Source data
+ + +

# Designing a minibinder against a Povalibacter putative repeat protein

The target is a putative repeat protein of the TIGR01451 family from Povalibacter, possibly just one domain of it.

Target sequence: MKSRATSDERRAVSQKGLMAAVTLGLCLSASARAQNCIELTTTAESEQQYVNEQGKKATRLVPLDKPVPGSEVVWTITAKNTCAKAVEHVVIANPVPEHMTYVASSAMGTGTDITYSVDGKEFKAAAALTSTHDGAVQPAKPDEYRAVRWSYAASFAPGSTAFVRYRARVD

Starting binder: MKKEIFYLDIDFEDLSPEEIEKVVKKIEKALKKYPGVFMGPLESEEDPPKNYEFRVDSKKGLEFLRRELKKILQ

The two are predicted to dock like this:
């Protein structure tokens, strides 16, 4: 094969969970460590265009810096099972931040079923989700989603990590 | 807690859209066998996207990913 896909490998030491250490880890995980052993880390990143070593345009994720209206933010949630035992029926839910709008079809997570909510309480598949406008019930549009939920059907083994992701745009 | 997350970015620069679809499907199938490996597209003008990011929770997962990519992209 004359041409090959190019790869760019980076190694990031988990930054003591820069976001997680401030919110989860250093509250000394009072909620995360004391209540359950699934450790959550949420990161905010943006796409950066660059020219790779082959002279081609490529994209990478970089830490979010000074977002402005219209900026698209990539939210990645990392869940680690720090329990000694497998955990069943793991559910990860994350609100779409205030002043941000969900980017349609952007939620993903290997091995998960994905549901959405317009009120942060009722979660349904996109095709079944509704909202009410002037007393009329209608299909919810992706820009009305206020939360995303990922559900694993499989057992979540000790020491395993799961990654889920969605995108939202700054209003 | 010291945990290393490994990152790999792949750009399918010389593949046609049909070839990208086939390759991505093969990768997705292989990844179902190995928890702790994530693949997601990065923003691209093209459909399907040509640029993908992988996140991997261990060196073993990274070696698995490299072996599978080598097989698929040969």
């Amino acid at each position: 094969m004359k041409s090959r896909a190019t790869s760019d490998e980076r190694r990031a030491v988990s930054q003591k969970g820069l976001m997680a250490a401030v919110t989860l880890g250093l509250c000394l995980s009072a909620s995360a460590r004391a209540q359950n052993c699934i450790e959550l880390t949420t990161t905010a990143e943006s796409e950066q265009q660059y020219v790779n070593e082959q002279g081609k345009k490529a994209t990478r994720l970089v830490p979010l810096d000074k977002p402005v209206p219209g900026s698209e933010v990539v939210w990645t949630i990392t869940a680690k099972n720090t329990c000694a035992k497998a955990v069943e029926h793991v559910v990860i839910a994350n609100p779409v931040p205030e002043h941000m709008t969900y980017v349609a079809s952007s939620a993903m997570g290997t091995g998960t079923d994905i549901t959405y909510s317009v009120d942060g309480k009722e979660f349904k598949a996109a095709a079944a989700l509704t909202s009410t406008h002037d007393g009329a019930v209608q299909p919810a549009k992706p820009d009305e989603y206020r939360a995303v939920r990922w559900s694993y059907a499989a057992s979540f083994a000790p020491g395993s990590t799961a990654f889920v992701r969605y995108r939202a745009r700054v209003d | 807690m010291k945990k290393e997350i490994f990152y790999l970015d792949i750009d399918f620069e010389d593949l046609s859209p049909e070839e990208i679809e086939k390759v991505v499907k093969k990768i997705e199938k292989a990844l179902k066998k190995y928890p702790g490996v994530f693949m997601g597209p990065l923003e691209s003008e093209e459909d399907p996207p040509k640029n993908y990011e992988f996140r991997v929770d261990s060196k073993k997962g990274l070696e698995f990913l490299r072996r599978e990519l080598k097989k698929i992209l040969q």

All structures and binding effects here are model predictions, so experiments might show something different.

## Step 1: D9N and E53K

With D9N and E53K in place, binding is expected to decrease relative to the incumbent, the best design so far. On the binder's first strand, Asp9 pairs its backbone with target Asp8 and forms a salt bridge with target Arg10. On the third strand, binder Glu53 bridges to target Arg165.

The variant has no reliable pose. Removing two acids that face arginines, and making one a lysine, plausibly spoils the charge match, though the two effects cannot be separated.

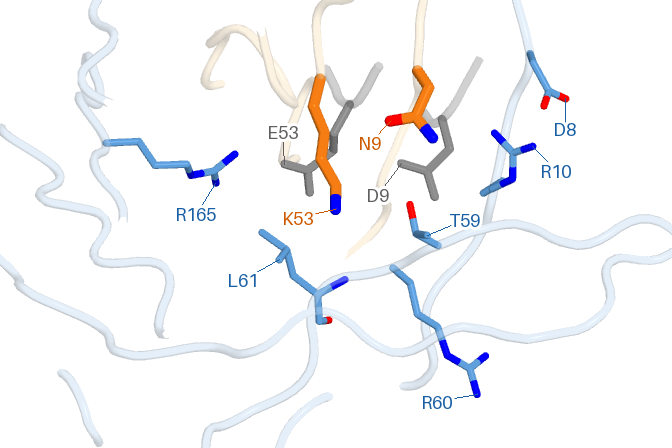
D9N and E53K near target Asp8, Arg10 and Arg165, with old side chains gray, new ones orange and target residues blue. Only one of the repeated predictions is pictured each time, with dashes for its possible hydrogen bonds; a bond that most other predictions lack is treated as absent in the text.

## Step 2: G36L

+ + +

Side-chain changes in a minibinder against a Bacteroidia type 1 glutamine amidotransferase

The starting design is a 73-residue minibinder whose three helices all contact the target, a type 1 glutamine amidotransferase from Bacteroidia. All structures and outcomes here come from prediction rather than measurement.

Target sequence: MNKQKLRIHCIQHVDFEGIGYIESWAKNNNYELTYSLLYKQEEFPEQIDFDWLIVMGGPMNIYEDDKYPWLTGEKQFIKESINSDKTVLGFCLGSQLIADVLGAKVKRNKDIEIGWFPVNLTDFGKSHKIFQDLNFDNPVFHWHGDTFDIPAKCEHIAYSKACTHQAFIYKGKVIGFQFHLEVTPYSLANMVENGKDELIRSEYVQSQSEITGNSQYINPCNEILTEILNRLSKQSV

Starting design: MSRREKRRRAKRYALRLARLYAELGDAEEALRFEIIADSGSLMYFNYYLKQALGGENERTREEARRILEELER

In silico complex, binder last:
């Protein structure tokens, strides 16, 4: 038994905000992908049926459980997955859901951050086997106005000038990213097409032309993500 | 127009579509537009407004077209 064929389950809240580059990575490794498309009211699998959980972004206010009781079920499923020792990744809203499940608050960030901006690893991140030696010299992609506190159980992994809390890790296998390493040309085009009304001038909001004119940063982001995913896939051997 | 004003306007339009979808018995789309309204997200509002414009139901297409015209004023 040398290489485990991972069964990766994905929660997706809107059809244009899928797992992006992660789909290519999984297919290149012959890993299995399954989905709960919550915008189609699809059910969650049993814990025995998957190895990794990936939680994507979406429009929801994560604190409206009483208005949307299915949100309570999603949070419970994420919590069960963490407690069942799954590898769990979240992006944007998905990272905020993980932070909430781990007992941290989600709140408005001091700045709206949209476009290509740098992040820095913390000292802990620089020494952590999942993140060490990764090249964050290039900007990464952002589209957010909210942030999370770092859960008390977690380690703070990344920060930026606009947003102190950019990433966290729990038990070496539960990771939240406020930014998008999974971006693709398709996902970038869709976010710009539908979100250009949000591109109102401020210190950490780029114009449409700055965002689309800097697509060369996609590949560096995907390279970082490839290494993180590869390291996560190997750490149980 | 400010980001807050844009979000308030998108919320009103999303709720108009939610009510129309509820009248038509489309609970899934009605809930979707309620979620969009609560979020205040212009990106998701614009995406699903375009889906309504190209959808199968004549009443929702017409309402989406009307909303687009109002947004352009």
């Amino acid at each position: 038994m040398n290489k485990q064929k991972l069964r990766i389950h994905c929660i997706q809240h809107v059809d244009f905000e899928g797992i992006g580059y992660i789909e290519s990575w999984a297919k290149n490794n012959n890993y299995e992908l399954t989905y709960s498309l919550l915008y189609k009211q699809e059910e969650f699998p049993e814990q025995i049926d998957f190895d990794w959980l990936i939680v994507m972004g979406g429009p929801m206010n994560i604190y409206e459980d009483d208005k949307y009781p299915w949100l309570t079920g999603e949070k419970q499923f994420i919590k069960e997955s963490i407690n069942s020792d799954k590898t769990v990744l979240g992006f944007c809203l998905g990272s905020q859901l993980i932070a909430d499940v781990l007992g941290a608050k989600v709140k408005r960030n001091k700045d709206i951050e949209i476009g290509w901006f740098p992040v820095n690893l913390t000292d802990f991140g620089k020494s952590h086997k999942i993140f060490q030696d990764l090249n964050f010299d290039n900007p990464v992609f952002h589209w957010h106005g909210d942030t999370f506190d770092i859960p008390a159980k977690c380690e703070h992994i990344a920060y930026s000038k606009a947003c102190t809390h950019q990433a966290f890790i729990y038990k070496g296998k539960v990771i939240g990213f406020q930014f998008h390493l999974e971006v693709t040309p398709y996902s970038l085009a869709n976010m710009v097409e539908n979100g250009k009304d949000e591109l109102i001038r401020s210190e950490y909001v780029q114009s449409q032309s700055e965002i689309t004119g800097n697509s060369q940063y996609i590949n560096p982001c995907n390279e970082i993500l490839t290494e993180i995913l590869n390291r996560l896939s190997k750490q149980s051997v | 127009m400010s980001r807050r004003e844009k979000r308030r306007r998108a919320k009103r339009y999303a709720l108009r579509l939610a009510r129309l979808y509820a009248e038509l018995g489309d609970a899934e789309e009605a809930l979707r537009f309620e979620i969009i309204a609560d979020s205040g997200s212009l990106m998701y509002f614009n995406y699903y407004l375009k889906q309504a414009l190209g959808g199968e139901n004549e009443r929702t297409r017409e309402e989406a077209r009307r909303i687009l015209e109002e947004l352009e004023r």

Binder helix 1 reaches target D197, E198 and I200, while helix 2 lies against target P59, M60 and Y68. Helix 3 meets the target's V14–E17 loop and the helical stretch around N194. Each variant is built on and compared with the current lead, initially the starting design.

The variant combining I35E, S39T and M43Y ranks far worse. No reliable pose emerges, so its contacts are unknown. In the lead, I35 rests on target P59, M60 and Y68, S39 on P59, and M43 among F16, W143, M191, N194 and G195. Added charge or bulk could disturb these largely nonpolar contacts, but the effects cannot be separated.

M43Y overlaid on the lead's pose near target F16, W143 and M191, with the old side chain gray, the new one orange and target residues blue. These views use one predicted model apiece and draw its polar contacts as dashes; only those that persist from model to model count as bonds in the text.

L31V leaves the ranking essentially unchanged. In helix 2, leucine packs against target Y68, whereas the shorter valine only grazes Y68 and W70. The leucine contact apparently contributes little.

+ + +

**Task to carry out:** Each line in the entries above that includes the string "structures" should be extracted.

**Exercise result:**
All structures and binding effects here are model predictions, so experiments might show something different.
The starting design is a 73-residue minibinder whose three helices all contact the target, a type 1 glutamine amidotransferase from Bacteroidia. All structures and outcomes here come from prediction rather than measurement.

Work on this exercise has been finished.